### ACTION ITEM
Only the lines with "overlaid" in the entries below belong in the answer; please copy them.

### PROVIDED MATERIAL
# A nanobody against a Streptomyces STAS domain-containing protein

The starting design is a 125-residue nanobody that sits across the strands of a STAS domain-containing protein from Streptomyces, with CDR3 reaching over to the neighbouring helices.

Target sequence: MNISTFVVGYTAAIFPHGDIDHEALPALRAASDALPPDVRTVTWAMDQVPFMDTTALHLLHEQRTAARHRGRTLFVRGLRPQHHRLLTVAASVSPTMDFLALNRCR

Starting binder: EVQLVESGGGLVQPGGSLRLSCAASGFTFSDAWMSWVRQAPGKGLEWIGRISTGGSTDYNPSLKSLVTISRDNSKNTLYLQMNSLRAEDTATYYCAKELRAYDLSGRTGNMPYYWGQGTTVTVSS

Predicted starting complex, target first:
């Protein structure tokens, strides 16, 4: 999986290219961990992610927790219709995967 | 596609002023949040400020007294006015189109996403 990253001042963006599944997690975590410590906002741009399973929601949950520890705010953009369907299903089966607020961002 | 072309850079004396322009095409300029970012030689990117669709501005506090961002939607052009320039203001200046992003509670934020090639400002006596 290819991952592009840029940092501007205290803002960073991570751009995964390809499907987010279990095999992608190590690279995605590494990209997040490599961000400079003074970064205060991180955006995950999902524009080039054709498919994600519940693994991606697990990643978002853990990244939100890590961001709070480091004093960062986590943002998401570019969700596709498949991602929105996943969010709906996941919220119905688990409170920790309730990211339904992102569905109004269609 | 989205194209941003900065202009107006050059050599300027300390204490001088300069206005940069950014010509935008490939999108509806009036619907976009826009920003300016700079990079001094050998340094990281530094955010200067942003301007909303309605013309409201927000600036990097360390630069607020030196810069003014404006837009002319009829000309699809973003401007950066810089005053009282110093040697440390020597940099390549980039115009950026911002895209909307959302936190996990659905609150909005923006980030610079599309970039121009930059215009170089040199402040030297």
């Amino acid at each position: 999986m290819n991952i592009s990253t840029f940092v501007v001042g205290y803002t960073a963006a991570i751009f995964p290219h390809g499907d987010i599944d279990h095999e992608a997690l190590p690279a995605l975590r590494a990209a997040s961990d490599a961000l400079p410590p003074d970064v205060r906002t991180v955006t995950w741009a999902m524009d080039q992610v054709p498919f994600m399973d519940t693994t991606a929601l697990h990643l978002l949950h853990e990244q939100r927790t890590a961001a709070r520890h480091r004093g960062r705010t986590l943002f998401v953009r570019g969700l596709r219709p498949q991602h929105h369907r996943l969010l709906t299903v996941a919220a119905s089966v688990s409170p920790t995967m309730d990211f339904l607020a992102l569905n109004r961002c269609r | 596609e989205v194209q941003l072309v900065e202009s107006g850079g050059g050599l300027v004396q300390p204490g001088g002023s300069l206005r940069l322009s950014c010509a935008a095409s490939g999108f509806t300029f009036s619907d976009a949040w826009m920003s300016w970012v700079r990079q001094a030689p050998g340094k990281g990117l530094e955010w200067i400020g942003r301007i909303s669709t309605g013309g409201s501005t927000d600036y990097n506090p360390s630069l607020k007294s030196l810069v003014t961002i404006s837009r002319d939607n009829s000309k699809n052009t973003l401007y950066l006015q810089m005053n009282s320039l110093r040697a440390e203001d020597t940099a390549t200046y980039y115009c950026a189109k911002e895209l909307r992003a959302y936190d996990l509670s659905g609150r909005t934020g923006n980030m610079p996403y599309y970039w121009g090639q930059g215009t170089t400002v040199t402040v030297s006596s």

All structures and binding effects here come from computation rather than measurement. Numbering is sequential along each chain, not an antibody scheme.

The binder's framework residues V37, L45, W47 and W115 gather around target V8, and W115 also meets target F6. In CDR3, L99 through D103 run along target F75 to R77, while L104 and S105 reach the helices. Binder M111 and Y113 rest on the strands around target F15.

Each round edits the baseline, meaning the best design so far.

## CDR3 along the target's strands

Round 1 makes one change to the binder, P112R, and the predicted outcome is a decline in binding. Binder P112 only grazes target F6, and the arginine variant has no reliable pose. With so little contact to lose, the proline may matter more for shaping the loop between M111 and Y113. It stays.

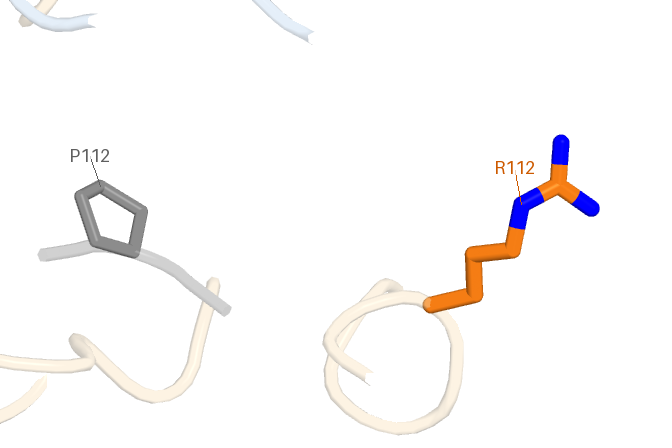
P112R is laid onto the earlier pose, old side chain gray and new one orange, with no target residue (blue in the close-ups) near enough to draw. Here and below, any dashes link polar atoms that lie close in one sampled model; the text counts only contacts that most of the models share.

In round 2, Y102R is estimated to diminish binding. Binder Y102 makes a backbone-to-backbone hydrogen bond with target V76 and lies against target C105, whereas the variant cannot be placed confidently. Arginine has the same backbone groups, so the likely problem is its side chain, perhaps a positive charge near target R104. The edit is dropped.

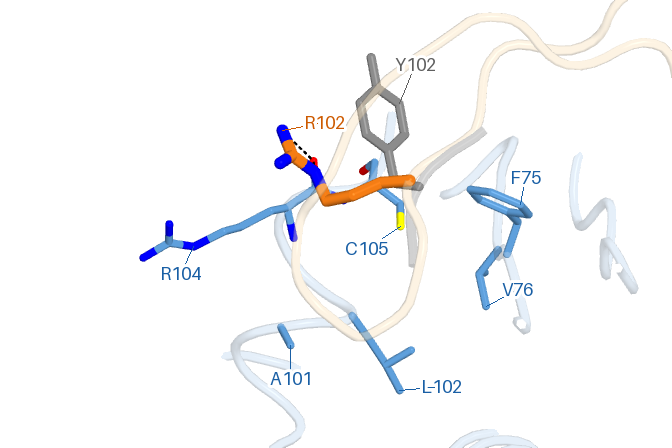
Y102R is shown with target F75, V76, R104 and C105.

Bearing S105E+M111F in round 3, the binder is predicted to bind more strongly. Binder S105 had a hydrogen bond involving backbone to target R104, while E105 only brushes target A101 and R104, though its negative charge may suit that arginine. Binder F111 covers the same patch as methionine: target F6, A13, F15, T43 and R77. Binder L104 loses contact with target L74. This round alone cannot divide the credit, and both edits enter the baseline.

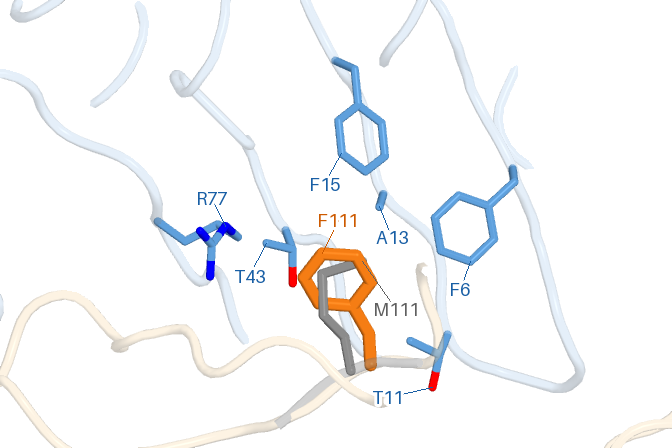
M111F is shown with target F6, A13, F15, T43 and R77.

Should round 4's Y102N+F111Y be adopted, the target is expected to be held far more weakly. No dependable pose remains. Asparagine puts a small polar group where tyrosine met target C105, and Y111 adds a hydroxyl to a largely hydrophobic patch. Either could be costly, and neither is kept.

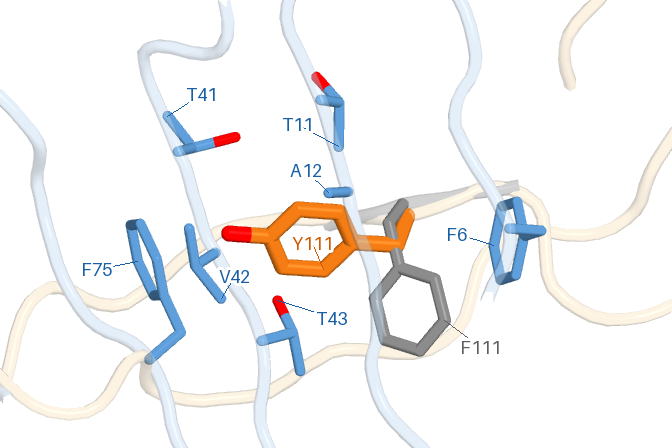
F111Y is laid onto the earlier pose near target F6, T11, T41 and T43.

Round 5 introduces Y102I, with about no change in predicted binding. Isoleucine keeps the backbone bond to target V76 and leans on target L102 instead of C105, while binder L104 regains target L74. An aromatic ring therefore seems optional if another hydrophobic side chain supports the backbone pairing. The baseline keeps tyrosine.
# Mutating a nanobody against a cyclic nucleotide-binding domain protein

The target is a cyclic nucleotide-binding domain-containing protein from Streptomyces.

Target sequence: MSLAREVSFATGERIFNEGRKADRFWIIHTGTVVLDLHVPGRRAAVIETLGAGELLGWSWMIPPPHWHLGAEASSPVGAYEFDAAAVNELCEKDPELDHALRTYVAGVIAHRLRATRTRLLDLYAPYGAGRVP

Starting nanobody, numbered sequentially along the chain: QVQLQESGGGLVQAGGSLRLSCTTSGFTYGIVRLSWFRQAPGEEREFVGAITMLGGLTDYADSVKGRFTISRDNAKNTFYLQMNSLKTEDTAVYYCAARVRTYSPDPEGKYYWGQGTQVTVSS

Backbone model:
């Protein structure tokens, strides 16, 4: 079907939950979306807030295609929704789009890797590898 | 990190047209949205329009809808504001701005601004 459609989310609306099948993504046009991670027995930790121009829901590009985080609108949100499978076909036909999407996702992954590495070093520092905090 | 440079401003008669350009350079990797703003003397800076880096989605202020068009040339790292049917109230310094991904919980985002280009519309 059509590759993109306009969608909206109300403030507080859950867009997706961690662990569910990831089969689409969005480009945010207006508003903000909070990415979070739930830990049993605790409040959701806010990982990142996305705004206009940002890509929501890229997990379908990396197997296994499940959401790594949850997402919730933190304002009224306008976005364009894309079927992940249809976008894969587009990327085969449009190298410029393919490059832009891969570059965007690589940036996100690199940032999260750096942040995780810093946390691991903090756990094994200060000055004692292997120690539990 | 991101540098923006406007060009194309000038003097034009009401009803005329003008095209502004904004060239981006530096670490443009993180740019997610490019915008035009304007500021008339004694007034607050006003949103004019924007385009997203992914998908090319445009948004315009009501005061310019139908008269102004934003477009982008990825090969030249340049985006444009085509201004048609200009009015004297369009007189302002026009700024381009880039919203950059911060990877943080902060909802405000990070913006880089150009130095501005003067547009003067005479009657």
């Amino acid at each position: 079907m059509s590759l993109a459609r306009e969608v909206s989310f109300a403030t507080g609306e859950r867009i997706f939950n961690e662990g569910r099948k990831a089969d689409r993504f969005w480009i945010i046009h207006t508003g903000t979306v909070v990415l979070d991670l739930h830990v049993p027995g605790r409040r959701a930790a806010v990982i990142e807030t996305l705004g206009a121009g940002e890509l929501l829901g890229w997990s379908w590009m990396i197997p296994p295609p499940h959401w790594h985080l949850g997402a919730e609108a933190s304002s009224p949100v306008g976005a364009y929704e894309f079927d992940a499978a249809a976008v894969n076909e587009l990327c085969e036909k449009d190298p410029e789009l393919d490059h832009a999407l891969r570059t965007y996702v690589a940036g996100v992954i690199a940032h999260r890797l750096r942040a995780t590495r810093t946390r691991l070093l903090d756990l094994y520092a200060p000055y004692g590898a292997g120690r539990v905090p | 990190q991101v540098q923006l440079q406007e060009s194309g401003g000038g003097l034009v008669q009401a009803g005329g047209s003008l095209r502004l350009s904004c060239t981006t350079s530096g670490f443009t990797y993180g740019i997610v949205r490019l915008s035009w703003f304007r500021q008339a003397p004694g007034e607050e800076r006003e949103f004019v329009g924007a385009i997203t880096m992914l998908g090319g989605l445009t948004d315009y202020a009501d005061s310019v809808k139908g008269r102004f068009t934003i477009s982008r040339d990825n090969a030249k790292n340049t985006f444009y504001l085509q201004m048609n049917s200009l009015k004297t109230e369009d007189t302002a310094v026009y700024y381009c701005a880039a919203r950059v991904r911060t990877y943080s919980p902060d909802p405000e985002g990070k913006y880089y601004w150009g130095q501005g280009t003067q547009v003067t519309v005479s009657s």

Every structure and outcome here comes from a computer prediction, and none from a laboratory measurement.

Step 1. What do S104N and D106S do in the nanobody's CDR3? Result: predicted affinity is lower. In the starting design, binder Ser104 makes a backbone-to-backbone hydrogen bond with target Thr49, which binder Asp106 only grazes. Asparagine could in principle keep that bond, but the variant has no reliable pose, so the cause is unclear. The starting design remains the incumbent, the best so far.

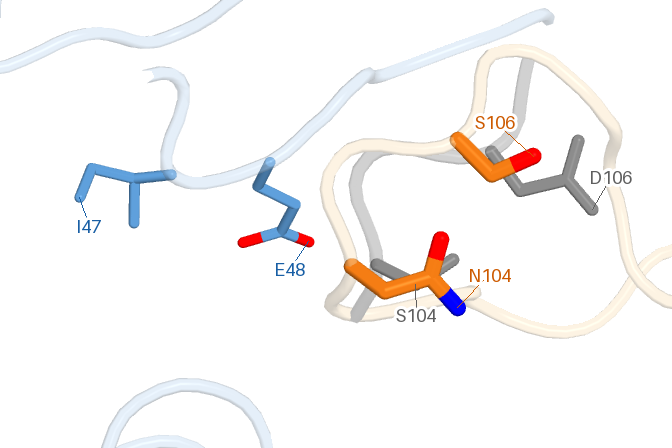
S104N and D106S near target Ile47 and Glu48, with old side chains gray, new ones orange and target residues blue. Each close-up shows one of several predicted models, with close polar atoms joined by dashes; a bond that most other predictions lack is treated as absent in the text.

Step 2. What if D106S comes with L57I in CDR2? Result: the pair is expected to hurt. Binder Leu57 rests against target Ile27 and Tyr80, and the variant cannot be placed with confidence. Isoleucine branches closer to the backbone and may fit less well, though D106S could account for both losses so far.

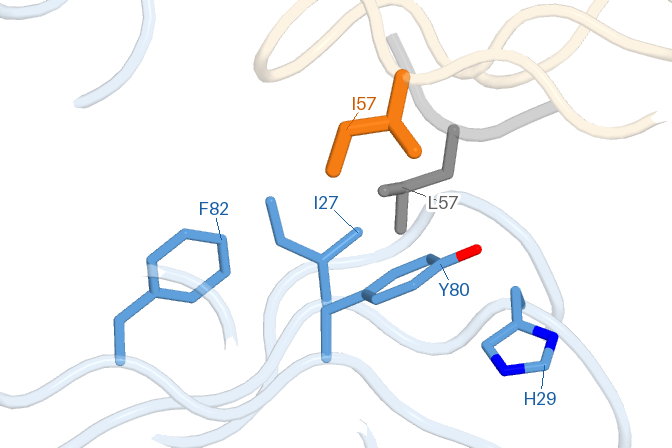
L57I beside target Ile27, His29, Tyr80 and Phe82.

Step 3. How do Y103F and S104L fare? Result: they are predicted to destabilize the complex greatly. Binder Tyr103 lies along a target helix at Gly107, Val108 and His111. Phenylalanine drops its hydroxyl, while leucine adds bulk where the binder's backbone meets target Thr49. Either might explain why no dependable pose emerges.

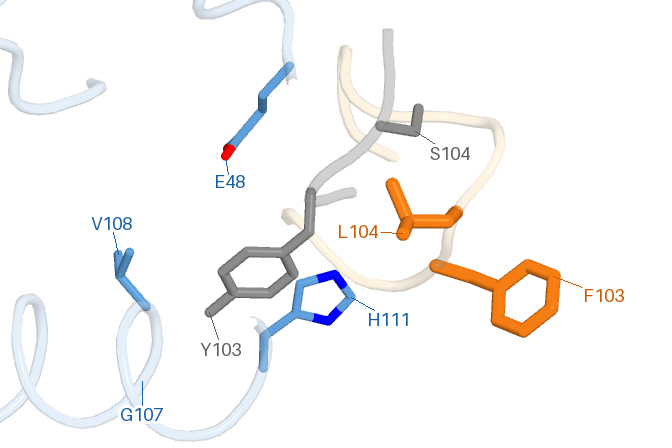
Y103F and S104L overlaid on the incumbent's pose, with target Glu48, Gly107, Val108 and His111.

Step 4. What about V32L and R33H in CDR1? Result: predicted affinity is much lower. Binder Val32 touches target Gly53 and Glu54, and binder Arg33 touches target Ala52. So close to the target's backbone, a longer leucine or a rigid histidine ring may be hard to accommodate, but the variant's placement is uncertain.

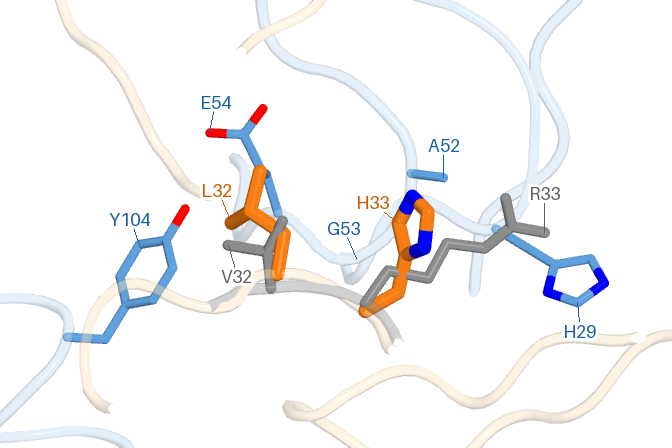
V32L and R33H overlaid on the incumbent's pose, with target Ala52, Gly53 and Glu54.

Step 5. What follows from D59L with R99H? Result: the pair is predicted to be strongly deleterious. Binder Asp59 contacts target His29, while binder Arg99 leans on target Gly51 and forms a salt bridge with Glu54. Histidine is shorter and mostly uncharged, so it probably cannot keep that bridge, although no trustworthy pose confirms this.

### EXPECTED ANSWER
Y103F and S104L overlaid on the incumbent's pose, with target Glu48, Gly107, Val108 and His111.
V32L and R33H overlaid on the incumbent's pose, with target Ala52, Gly53 and Glu54.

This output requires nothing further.